» **TASK TO CARRY OUT**: Please keep pictures out of the copy, and print exactly the lines from the one containing "Close-up of R71W, with" through the end of the records.
□ □ □ □ □
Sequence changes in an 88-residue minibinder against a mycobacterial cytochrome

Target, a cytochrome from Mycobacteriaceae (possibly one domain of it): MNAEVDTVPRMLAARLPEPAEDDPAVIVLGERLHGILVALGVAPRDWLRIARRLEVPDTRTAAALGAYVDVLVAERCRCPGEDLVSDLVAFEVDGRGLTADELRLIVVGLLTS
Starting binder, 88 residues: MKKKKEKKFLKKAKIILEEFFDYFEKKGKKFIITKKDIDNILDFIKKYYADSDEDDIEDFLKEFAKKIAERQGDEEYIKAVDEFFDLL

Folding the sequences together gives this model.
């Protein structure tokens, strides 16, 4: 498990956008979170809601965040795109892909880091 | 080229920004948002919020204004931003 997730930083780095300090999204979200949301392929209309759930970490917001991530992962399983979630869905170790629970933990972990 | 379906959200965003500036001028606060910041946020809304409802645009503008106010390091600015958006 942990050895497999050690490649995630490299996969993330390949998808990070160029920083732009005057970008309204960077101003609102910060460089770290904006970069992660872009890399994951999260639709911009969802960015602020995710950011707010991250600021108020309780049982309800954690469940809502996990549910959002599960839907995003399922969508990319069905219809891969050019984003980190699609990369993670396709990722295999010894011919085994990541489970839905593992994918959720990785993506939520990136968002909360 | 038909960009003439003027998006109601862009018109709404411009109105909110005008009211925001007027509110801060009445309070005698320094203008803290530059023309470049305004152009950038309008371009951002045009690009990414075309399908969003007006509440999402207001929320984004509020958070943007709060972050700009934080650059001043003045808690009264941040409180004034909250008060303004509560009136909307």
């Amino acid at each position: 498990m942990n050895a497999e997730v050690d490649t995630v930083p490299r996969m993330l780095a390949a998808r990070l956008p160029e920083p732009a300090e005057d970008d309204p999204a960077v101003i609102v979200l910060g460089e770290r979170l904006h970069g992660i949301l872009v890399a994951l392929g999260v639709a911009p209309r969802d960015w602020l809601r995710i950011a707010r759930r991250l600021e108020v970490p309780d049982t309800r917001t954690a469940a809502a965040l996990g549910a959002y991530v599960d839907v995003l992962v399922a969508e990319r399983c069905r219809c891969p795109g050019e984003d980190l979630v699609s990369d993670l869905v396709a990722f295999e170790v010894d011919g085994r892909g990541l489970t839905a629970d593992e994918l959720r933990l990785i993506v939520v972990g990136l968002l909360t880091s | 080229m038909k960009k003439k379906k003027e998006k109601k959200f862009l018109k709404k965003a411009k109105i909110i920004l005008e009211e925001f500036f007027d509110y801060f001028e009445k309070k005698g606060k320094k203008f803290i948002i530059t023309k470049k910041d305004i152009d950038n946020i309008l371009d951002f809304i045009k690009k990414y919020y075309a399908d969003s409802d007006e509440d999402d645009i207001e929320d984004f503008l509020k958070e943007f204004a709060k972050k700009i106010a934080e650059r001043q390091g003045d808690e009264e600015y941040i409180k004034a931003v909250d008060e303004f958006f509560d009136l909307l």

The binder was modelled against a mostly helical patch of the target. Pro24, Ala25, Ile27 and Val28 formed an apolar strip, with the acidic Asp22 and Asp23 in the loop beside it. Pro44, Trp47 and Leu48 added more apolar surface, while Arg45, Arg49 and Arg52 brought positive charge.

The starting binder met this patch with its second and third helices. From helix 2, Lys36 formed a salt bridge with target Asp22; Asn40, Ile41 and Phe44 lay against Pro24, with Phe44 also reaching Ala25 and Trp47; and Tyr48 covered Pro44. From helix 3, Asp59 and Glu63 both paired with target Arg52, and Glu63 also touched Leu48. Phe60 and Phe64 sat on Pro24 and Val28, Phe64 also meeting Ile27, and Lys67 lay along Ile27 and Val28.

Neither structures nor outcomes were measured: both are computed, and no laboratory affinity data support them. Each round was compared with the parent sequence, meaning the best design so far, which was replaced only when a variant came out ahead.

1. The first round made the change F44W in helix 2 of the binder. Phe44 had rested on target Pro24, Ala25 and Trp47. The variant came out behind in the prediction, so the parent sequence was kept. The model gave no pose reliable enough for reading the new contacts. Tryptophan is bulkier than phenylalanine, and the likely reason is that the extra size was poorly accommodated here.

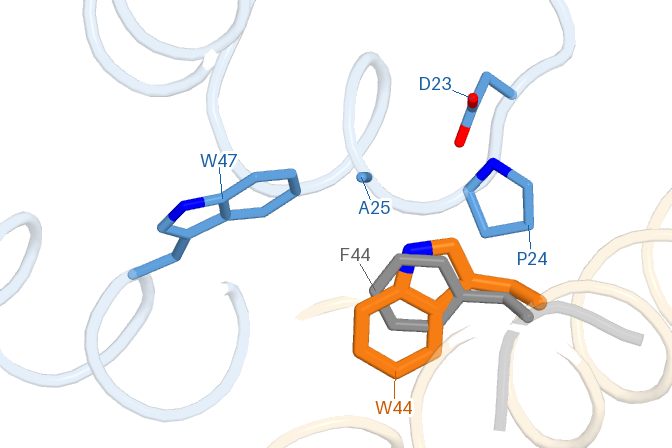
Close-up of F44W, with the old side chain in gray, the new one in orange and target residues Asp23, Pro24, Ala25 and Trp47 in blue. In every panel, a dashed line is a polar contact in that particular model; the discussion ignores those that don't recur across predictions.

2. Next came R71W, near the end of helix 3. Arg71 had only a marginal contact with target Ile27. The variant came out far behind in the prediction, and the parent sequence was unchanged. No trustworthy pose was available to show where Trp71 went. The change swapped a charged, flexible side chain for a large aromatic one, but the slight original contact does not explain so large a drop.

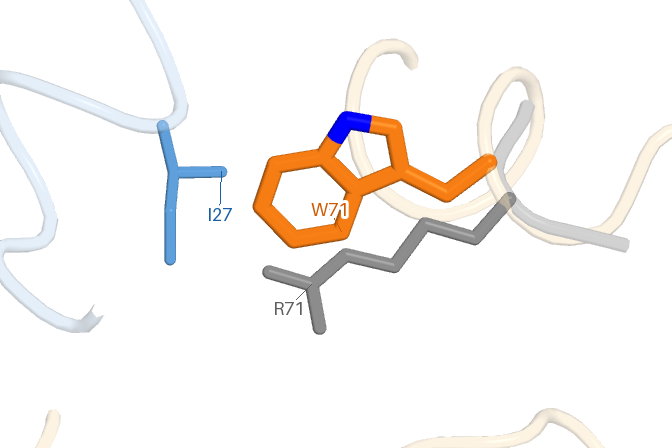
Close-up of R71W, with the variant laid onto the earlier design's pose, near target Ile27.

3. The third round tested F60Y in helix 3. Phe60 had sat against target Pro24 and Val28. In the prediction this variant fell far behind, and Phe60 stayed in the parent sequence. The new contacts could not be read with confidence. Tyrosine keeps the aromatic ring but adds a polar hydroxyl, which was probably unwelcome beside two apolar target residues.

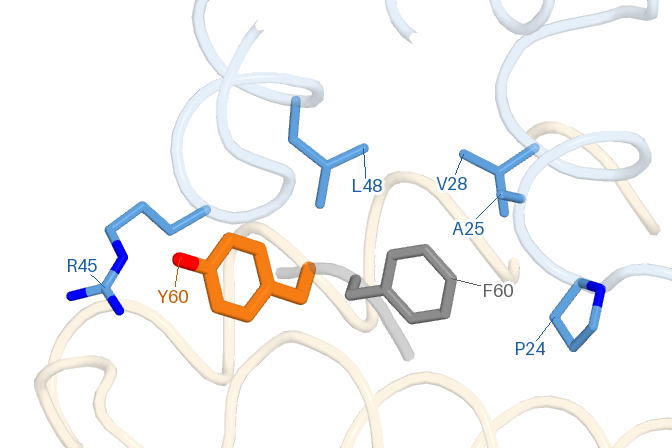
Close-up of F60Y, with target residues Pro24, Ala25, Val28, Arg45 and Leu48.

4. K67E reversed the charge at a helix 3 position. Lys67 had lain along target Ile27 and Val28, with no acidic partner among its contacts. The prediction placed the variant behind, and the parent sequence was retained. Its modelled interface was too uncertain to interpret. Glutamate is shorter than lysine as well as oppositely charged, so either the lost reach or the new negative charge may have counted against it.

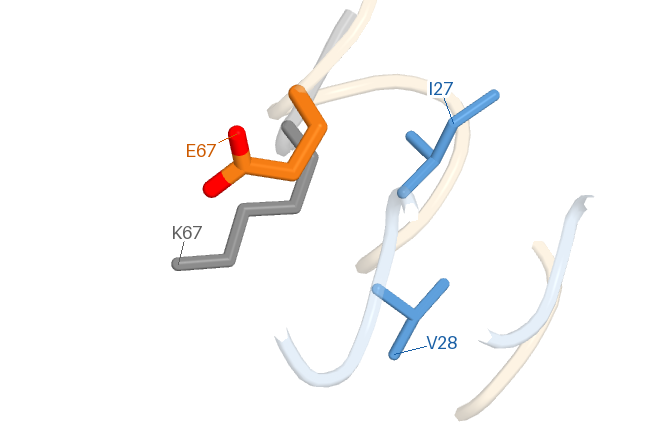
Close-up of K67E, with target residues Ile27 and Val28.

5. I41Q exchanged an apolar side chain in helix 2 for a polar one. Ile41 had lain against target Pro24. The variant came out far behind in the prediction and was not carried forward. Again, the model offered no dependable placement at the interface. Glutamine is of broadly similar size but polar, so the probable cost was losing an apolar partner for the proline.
□ □ □ □ □
» **REPLY**:
Close-up of R71W, with the variant laid onto the earlier design's pose, near target Ile27.

3. The third round tested F60Y in helix 3. Phe60 had sat against target Pro24 and Val28. In the prediction this variant fell far behind, and Phe60 stayed in the parent sequence. The new contacts could not be read with confidence. Tyrosine keeps the aromatic ring but adds a polar hydroxyl, which was probably unwelcome beside two apolar target residues.

Close-up of F60Y, with target residues Pro24, Ala25, Val28, Arg45 and Leu48.

4. K67E reversed the charge at a helix 3 position. Lys67 had lain along target Ile27 and Val28, with no acidic partner among its contacts. The prediction placed the variant behind, and the parent sequence was retained. Its modelled interface was too uncertain to interpret. Glutamate is shorter than lysine as well as oppositely charged, so either the lost reach or the new negative charge may have counted against it.

Close-up of K67E, with target residues Ile27 and Val28.

5. I41Q exchanged an apolar side chain in helix 2 for a polar one. Ile41 had lain against target Pro24. The variant came out far behind in the prediction and was not carried forward. Again, the model offered no dependable placement at the interface. Glutamine is of broadly similar size but polar, so the probable cost was losing an apolar partner for the proline.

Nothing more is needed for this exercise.